Supplied information

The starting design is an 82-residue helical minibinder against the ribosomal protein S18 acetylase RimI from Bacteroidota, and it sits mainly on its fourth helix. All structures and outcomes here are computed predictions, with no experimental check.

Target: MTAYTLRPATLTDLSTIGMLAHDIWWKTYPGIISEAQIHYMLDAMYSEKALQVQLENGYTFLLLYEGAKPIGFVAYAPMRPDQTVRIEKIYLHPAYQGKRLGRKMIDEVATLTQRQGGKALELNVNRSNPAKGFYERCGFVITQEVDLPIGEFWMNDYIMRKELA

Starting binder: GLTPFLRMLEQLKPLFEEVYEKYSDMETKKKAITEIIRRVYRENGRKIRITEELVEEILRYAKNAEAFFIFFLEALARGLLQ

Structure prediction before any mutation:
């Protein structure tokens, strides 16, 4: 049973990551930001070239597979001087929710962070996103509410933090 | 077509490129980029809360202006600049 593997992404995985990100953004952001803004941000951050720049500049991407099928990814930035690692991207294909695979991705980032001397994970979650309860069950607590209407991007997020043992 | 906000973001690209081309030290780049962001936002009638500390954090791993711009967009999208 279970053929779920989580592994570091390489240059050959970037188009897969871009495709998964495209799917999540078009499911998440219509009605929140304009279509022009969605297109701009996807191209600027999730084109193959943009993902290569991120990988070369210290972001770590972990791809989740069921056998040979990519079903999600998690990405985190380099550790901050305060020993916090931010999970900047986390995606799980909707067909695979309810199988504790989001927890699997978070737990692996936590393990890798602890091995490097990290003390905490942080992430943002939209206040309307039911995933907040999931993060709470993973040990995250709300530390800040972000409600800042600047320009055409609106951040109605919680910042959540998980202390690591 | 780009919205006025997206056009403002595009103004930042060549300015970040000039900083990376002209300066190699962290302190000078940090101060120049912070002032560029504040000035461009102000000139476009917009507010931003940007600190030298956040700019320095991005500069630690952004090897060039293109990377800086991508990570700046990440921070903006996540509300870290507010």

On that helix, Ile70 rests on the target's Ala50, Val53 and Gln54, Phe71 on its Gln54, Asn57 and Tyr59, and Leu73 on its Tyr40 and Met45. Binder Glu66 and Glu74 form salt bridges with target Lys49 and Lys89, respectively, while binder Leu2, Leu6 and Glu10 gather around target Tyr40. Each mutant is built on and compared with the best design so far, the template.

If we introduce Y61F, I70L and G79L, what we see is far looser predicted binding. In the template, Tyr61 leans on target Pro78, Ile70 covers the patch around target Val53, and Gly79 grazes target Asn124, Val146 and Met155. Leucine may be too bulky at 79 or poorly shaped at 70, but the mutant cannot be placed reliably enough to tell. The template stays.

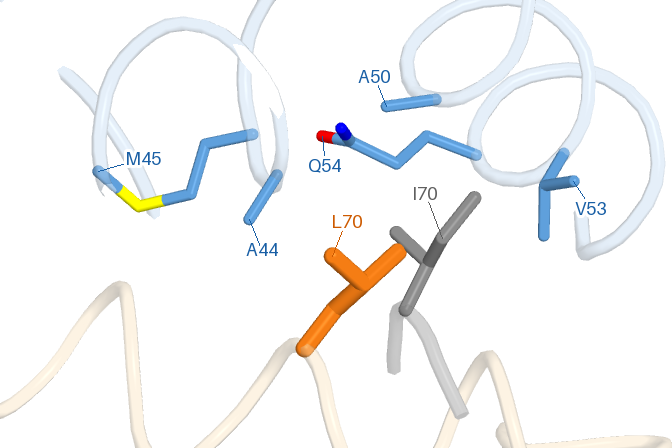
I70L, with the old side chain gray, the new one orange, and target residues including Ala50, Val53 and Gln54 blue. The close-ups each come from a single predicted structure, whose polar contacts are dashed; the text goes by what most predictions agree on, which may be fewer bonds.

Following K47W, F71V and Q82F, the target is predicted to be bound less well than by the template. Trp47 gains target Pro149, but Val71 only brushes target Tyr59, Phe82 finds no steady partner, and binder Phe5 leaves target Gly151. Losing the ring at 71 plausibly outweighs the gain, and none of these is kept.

Exercise description
Give back the records above exactly, with no pictures.

Task result
The starting design is an 82-residue helical minibinder against the ribosomal protein S18 acetylase RimI from Bacteroidota, and it sits mainly on its fourth helix. All structures and outcomes here are computed predictions, with no experimental check.

Target: MTAYTLRPATLTDLSTIGMLAHDIWWKTYPGIISEAQIHYMLDAMYSEKALQVQLENGYTFLLLYEGAKPIGFVAYAPMRPDQTVRIEKIYLHPAYQGKRLGRKMIDEVATLTQRQGGKALELNVNRSNPAKGFYERCGFVITQEVDLPIGEFWMNDYIMRKELA

Starting binder: GLTPFLRMLEQLKPLFEEVYEKYSDMETKKKAITEIIRRVYRENGRKIRITEELVEEILRYAKNAEAFFIFFLEALARGLLQ

Structure prediction before any mutation:
């Protein structure tokens, strides 16, 4: 049973990551930001070239597979001087929710962070996103509410933090 | 077509490129980029809360202006600049 593997992404995985990100953004952001803004941000951050720049500049991407099928990814930035690692991207294909695979991705980032001397994970979650309860069950607590209407991007997020043992 | 906000973001690209081309030290780049962001936002009638500390954090791993711009967009999208 279970053929779920989580592994570091390489240059050959970037188009897969871009495709998964495209799917999540078009499911998440219509009605929140304009279509022009969605297109701009996807191209600027999730084109193959943009993902290569991120990988070369210290972001770590972990791809989740069921056998040979990519079903999600998690990405985190380099550790901050305060020993916090931010999970900047986390995606799980909707067909695979309810199988504790989001927890699997978070737990692996936590393990890798602890091995490097990290003390905490942080992430943002939209206040309307039911995933907040999931993060709470993973040990995250709300530390800040972000409600800042600047320009055409609106951040109605919680910042959540998980202390690591 | 780009919205006025997206056009403002595009103004930042060549300015970040000039900083990376002209300066190699962290302190000078940090101060120049912070002032560029504040000035461009102000000139476009917009507010931003940007600190030298956040700019320095991005500069630690952004090897060039293109990377800086991508990570700046990440921070903006996540509300870290507010």

On that helix, Ile70 rests on the target's Ala50, Val53 and Gln54, Phe71 on its Gln54, Asn57 and Tyr59, and Leu73 on its Tyr40 and Met45. Binder Glu66 and Glu74 form salt bridges with target Lys49 and Lys89, respectively, while binder Leu2, Leu6 and Glu10 gather around target Tyr40. Each mutant is built on and compared with the best design so far, the template.

If we introduce Y61F, I70L and G79L, what we see is far looser predicted binding. In the template, Tyr61 leans on target Pro78, Ile70 covers the patch around target Val53, and Gly79 grazes target Asn124, Val146 and Met155. Leucine may be too bulky at 79 or poorly shaped at 70, but the mutant cannot be placed reliably enough to tell. The template stays.

I70L, with the old side chain gray, the new one orange, and target residues including Ala50, Val53 and Gln54 blue. The close-ups each come from a single predicted structure, whose polar contacts are dashed; the text goes by what most predictions agree on, which may be fewer bonds.

Following K47W, F71V and Q82F, the target is predicted to be bound less well than by the template. Trp47 gains target Pro149, but Val71 only brushes target Tyr59, Phe82 finds no steady partner, and binder Phe5 leaves target Gly151. Losing the ring at 71 plausibly outweighs the gain, and none of these is kept.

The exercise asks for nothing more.